══ Data under study
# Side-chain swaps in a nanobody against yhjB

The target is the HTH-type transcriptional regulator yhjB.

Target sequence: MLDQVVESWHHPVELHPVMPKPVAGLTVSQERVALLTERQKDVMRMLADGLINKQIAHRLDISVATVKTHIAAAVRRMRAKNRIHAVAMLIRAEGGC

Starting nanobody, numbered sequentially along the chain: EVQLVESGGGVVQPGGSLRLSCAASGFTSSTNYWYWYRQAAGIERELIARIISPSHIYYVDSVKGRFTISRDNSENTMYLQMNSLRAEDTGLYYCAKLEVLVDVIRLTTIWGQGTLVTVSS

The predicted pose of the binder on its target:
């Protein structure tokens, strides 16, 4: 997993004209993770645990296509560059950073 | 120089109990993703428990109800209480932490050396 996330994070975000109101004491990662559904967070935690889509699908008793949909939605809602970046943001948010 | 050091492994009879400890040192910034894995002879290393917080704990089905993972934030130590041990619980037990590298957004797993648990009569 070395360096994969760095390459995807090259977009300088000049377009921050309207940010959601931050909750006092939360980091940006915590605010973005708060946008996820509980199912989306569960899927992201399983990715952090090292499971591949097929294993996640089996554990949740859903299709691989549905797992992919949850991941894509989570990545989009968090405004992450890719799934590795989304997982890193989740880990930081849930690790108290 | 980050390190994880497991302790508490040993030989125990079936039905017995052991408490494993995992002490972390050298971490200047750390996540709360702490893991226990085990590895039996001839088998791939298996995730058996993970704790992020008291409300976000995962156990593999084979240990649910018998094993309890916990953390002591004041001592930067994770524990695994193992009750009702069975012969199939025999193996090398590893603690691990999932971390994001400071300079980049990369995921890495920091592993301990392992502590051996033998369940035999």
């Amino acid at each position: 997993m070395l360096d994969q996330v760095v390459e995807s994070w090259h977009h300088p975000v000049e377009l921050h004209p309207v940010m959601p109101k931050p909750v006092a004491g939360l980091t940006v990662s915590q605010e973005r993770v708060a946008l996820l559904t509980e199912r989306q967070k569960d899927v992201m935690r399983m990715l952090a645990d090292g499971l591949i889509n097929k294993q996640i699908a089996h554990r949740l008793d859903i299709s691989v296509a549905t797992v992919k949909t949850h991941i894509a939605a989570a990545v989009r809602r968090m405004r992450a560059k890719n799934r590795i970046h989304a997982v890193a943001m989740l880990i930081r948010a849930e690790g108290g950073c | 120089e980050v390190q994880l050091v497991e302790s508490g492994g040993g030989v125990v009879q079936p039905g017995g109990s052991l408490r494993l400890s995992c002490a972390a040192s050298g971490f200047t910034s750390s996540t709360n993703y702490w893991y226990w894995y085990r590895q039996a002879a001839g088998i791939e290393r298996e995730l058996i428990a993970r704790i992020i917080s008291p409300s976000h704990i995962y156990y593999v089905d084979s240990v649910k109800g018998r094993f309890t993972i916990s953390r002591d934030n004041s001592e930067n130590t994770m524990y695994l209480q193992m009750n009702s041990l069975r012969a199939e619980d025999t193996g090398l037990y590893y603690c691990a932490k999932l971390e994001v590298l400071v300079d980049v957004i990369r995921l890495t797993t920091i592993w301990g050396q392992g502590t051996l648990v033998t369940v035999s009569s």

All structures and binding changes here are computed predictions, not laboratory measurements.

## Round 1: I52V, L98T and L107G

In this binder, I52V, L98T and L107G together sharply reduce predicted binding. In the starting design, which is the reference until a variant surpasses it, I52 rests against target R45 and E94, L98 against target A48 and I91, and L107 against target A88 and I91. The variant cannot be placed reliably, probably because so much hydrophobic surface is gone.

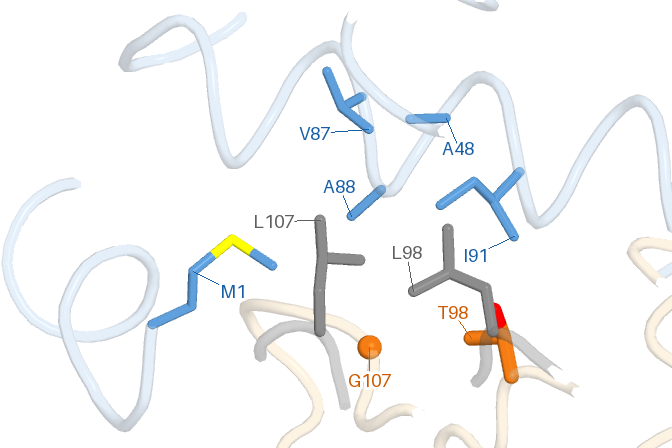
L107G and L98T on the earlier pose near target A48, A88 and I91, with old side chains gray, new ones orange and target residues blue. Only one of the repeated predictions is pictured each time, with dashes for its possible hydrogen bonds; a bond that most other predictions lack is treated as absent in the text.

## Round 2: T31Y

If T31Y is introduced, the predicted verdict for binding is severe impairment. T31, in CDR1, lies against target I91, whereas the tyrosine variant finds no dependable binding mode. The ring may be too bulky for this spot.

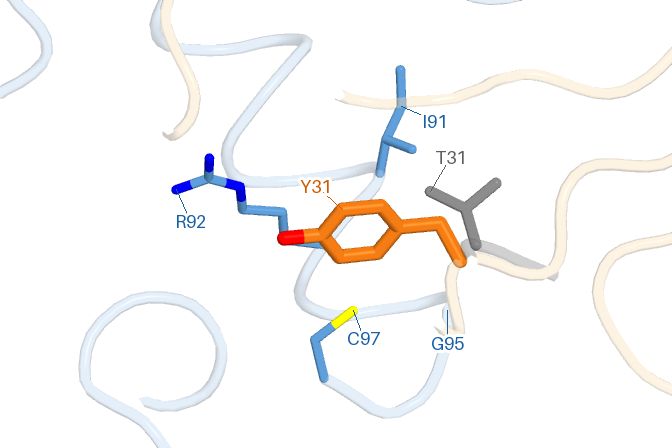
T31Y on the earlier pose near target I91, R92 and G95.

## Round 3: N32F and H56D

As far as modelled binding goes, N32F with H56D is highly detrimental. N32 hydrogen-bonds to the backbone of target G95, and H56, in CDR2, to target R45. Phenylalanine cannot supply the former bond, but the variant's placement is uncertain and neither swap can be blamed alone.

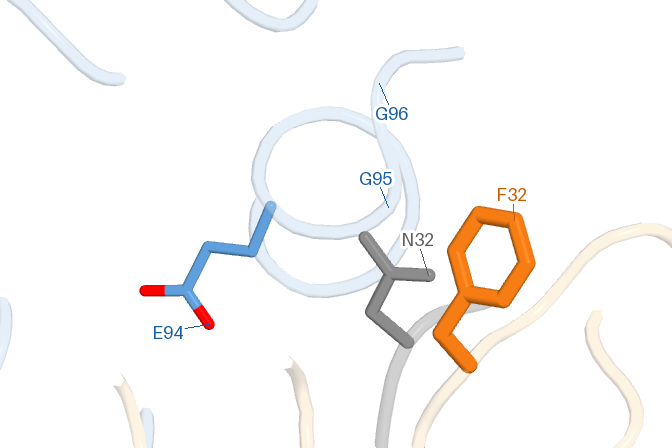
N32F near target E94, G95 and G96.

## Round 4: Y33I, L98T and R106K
════
══ Data under study
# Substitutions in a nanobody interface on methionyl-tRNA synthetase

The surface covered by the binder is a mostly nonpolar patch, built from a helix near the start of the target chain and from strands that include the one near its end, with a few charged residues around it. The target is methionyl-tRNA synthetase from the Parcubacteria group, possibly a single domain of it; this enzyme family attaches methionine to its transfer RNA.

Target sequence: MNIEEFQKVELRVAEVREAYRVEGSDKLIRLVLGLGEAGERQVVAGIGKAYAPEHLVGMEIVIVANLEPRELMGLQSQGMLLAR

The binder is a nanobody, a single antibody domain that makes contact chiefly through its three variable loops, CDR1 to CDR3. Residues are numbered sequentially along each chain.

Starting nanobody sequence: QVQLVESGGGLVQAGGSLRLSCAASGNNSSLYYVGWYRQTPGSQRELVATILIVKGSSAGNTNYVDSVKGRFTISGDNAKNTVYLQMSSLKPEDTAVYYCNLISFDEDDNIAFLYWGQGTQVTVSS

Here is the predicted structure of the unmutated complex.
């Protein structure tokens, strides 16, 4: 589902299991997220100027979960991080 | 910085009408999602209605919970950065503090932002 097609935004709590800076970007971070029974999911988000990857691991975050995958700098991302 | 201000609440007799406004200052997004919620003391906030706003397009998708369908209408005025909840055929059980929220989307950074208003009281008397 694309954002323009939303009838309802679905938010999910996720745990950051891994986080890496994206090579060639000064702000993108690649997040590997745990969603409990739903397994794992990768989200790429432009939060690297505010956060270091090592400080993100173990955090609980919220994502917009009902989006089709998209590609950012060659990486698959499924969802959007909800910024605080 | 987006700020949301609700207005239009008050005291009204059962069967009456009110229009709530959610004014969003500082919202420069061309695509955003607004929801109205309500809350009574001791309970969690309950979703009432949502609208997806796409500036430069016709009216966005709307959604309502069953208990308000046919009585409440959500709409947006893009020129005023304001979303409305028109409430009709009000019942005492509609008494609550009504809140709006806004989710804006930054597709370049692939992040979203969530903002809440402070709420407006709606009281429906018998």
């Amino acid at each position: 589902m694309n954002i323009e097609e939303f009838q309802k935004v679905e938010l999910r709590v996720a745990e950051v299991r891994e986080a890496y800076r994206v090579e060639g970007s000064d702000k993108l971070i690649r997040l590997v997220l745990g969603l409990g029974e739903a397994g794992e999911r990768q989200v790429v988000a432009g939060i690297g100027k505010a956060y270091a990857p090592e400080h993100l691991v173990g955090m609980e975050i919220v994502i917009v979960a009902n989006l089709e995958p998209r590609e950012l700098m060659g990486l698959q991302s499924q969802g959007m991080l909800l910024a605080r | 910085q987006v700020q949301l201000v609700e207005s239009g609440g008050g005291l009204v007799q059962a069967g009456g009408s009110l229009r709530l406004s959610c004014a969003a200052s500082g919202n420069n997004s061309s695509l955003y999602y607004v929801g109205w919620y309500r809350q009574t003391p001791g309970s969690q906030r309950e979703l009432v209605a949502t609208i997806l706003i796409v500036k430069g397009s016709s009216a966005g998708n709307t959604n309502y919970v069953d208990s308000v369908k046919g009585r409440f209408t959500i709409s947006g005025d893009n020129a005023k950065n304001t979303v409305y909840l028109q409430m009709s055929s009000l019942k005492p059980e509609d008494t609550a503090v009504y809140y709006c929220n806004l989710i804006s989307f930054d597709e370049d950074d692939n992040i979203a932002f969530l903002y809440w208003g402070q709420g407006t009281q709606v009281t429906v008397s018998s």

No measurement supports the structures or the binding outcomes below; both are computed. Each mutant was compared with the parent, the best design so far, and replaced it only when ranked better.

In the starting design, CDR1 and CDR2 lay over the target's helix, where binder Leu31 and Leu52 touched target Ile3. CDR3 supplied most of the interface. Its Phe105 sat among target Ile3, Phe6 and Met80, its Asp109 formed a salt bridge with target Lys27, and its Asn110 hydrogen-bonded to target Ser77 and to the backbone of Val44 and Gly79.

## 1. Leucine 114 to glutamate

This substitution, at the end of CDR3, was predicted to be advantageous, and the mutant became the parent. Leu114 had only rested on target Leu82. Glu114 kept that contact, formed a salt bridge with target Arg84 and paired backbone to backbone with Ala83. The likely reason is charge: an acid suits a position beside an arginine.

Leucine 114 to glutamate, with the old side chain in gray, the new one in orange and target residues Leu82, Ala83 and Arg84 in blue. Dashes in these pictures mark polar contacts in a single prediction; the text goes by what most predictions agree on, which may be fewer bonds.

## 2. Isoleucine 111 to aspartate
════
══ Data under study
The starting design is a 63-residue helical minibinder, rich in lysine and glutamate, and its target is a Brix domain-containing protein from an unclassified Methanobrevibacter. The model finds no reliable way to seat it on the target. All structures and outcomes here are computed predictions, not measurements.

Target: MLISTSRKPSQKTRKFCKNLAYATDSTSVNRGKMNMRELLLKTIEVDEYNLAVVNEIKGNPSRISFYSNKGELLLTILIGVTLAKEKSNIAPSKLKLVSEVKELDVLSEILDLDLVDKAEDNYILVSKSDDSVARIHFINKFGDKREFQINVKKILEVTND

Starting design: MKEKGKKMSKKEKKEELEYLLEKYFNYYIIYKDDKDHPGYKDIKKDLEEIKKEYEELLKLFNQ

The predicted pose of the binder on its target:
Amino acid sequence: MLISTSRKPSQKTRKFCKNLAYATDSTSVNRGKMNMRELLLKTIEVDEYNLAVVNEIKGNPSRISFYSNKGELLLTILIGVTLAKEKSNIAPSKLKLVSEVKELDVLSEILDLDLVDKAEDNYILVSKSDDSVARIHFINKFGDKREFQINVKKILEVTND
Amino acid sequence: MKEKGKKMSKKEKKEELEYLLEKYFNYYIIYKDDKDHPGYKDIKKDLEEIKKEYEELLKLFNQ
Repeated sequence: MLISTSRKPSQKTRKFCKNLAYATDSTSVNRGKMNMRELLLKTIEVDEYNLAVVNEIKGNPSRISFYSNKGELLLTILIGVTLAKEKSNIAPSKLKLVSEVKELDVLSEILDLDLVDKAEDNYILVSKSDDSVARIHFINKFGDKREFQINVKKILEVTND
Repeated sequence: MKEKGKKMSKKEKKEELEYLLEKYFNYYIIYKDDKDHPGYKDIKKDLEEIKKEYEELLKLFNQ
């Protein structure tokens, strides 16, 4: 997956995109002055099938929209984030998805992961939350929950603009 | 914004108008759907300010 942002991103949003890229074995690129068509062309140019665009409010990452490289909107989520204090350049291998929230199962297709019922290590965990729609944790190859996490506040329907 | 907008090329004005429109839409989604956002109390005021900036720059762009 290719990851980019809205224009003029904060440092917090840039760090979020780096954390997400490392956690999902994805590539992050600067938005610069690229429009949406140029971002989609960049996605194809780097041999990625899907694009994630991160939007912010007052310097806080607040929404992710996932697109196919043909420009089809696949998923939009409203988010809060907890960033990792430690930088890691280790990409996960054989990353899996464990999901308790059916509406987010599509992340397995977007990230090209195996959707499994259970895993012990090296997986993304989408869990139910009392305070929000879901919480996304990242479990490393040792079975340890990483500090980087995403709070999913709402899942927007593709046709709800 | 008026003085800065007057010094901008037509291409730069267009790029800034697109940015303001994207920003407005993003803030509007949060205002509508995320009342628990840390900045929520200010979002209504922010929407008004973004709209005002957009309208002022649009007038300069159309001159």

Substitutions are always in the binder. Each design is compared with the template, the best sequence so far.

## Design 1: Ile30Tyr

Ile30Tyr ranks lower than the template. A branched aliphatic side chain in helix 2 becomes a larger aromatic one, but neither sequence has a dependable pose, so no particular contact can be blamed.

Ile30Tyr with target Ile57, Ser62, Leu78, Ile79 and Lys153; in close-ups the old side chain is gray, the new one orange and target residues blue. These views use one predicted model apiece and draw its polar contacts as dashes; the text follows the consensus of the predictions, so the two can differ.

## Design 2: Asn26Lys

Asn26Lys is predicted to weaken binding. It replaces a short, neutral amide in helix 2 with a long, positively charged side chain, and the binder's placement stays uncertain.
════
● **Required action**:
Print exactly the lines above, between the one holding "Ile30Tyr with target" and the one holding "Asn26Lys is predicted", inclusive, and nothing besides.

● **Solution**:
Ile30Tyr with target Ile57, Ser62, Leu78, Ile79 and Lys153; in close-ups the old side chain is gray, the new one orange and target residues blue. These views use one predicted model apiece and draw its polar contacts as dashes; the text follows the consensus of the predictions, so the two can differ.

## Design 2: Asn26Lys

Asn26Lys is predicted to weaken binding. It replaces a short, neutral amide in helix 2 with a long, positively charged side chain, and the binder's placement stays uncertain.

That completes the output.